● ACTIVITY:
Using the records that follow, reproduce exactly the lines starting at the line containing "Q: How does" and ending at the line containing "Q: Would swapping". Include both end lines and no pictures.

Records excerpted from a collection
╔══

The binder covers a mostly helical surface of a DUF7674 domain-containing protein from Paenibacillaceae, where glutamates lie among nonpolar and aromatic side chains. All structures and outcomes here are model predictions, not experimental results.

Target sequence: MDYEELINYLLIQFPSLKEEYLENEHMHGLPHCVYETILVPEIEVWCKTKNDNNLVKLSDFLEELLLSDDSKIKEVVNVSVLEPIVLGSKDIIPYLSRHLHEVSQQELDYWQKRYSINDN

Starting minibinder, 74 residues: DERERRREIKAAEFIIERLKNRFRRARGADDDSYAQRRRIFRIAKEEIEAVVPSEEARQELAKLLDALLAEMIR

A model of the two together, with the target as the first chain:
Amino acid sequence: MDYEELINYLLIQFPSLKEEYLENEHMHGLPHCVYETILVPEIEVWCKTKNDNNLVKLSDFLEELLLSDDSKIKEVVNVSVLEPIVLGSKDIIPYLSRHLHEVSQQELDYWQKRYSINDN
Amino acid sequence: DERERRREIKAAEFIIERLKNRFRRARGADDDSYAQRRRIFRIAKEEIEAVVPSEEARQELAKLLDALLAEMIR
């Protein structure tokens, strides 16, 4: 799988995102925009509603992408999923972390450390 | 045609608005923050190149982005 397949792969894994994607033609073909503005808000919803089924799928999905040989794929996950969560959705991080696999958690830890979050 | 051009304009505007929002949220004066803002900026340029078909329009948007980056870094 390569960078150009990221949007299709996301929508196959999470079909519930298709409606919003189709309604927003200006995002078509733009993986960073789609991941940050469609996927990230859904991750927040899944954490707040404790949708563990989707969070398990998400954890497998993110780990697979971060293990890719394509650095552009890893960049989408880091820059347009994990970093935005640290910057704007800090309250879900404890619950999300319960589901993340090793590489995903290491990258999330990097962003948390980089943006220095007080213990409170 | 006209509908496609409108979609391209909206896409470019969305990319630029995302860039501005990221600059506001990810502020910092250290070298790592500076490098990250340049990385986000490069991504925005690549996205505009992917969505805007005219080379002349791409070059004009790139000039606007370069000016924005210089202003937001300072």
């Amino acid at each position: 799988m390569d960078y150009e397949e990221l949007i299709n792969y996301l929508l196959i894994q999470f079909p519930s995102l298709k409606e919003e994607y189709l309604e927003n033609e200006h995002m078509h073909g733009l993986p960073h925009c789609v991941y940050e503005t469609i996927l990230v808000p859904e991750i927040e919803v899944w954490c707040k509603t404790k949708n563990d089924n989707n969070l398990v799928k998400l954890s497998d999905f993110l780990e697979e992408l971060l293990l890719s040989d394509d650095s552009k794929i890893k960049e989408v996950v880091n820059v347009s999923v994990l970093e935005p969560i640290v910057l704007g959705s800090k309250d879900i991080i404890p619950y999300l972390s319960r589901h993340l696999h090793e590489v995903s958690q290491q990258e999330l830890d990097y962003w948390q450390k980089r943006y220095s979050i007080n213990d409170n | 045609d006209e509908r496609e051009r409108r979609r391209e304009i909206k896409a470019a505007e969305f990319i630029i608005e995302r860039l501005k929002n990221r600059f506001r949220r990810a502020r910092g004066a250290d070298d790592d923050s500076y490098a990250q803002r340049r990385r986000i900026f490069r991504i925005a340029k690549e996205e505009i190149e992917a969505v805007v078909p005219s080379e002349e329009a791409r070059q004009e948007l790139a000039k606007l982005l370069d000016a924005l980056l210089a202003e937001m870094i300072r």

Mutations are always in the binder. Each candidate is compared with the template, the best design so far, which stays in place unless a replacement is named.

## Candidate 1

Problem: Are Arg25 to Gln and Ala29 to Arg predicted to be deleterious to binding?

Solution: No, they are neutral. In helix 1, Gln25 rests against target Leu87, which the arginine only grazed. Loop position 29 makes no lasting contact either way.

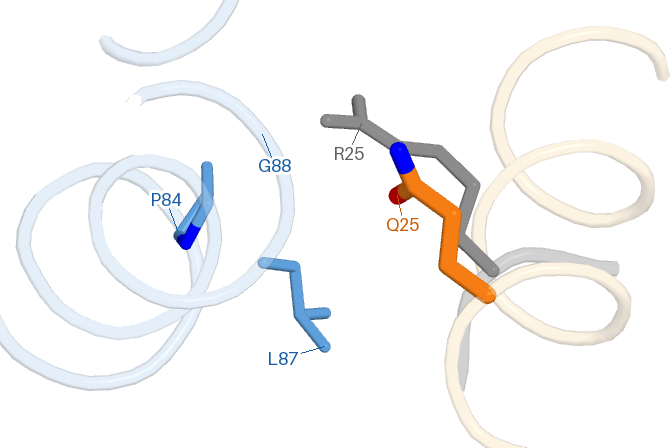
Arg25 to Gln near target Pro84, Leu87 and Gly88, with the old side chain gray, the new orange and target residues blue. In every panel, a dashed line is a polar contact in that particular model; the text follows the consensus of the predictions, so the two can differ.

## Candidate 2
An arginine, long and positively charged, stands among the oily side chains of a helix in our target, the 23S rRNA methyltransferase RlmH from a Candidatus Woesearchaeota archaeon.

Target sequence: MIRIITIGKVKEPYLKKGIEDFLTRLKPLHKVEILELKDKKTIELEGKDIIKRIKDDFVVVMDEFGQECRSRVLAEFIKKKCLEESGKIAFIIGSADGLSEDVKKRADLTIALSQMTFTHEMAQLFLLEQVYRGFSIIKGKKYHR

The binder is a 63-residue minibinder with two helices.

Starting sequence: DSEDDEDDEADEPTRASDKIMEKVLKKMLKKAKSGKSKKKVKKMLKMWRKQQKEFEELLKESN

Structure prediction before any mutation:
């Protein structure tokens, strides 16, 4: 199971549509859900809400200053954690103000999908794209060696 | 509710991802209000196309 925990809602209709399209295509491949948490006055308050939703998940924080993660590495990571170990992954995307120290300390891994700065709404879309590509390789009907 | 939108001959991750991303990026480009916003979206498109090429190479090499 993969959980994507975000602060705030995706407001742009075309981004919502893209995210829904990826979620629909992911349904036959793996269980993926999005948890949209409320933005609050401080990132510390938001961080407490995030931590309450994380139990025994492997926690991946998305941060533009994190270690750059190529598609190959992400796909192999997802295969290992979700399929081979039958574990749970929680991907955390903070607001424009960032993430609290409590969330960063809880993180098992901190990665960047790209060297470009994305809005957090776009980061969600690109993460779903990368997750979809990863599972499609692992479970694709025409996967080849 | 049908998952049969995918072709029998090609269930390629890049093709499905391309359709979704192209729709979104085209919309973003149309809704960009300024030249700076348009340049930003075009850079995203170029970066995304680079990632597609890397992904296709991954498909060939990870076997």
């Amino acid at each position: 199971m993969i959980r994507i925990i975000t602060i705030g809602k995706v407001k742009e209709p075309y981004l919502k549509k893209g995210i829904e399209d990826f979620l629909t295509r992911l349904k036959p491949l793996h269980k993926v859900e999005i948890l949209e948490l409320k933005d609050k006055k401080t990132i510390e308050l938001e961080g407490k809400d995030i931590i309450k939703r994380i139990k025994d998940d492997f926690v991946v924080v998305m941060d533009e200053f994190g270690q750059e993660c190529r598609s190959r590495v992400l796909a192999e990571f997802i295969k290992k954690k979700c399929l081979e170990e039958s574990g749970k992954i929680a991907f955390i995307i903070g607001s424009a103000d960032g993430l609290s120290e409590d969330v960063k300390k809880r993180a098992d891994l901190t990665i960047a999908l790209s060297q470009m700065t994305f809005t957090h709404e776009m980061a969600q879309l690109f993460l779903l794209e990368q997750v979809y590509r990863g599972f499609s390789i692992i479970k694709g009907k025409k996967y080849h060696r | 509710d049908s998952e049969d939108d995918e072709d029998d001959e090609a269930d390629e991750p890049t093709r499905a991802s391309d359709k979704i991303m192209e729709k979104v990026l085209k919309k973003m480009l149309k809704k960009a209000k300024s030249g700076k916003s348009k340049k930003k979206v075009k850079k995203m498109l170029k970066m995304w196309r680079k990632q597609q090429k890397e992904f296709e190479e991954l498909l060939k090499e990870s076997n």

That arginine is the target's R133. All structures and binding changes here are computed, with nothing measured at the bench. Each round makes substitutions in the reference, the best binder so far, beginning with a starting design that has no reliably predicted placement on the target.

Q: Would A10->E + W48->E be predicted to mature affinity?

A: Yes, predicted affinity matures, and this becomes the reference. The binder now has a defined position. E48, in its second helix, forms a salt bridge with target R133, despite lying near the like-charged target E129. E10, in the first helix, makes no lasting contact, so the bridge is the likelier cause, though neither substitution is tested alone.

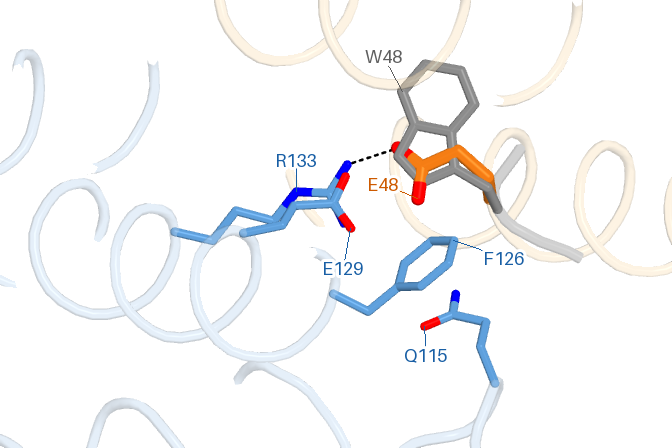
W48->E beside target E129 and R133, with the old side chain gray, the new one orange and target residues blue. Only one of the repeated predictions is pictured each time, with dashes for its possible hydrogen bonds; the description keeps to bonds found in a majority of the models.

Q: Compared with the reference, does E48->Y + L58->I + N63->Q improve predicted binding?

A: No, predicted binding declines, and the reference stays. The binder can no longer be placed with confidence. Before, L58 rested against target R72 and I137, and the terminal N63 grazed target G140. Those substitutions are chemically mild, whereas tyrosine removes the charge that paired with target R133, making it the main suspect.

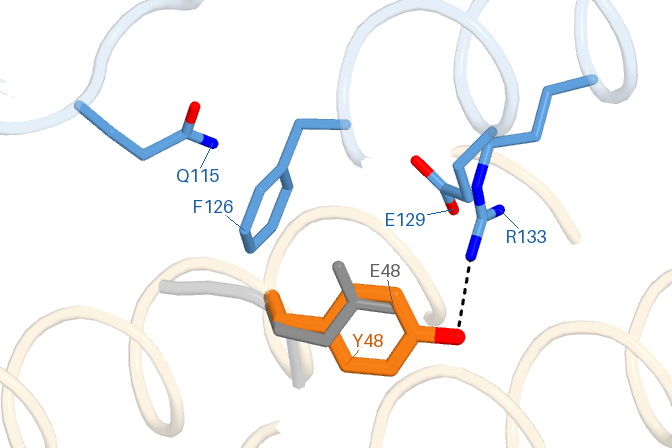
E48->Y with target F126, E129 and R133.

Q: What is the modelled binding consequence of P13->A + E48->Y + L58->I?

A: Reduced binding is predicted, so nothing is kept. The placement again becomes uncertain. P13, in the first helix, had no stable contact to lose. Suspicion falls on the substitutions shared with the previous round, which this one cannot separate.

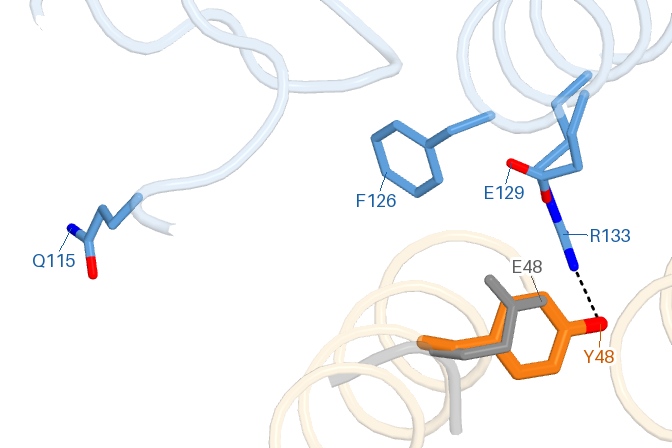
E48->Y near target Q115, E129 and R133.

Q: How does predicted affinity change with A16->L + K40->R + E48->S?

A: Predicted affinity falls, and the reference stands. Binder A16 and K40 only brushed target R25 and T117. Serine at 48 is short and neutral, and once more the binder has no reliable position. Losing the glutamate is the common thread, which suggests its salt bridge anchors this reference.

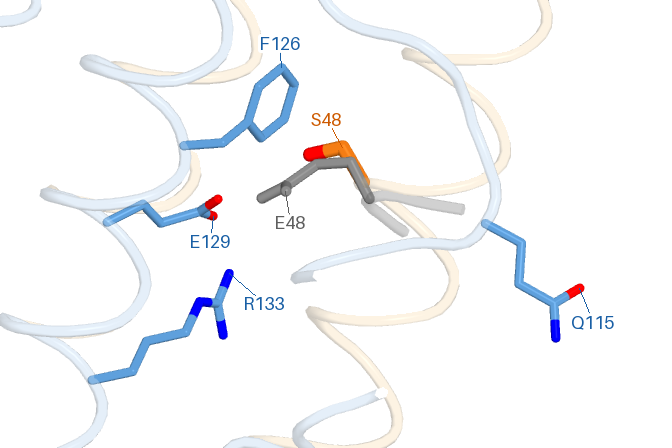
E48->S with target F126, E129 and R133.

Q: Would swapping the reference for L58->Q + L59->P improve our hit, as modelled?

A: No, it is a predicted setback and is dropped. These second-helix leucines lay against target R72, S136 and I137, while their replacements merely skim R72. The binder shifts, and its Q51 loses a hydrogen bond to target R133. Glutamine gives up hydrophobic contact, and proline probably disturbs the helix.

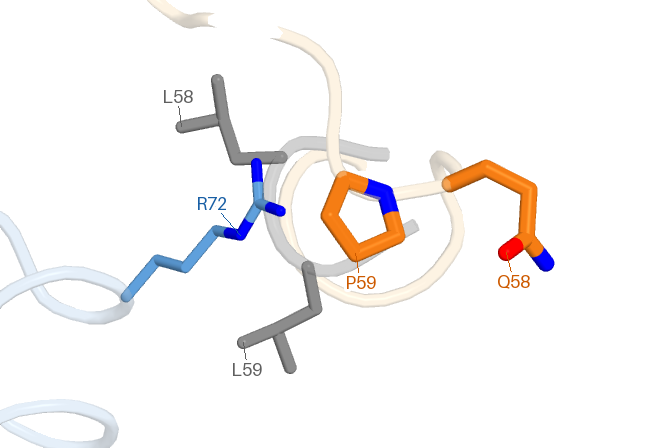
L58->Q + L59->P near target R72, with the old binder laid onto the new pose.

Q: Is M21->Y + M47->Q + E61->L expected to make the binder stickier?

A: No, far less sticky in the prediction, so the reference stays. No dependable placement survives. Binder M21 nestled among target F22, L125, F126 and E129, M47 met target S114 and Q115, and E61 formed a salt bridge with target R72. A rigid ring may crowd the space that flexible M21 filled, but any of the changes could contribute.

╚══

● ANSWER TO THE PROBLEM:
Q: How does predicted affinity change with A16->L + K40->R + E48->S?

A: Predicted affinity falls, and the reference stands. Binder A16 and K40 only brushed target R25 and T117. Serine at 48 is short and neutral, and once more the binder has no reliable position. Losing the glutamate is the common thread, which suggests its salt bridge anchors this reference.

E48->S with target F126, E129 and R133.

Q: Would swapping the reference for L58->Q + L59->P improve our hit, as modelled?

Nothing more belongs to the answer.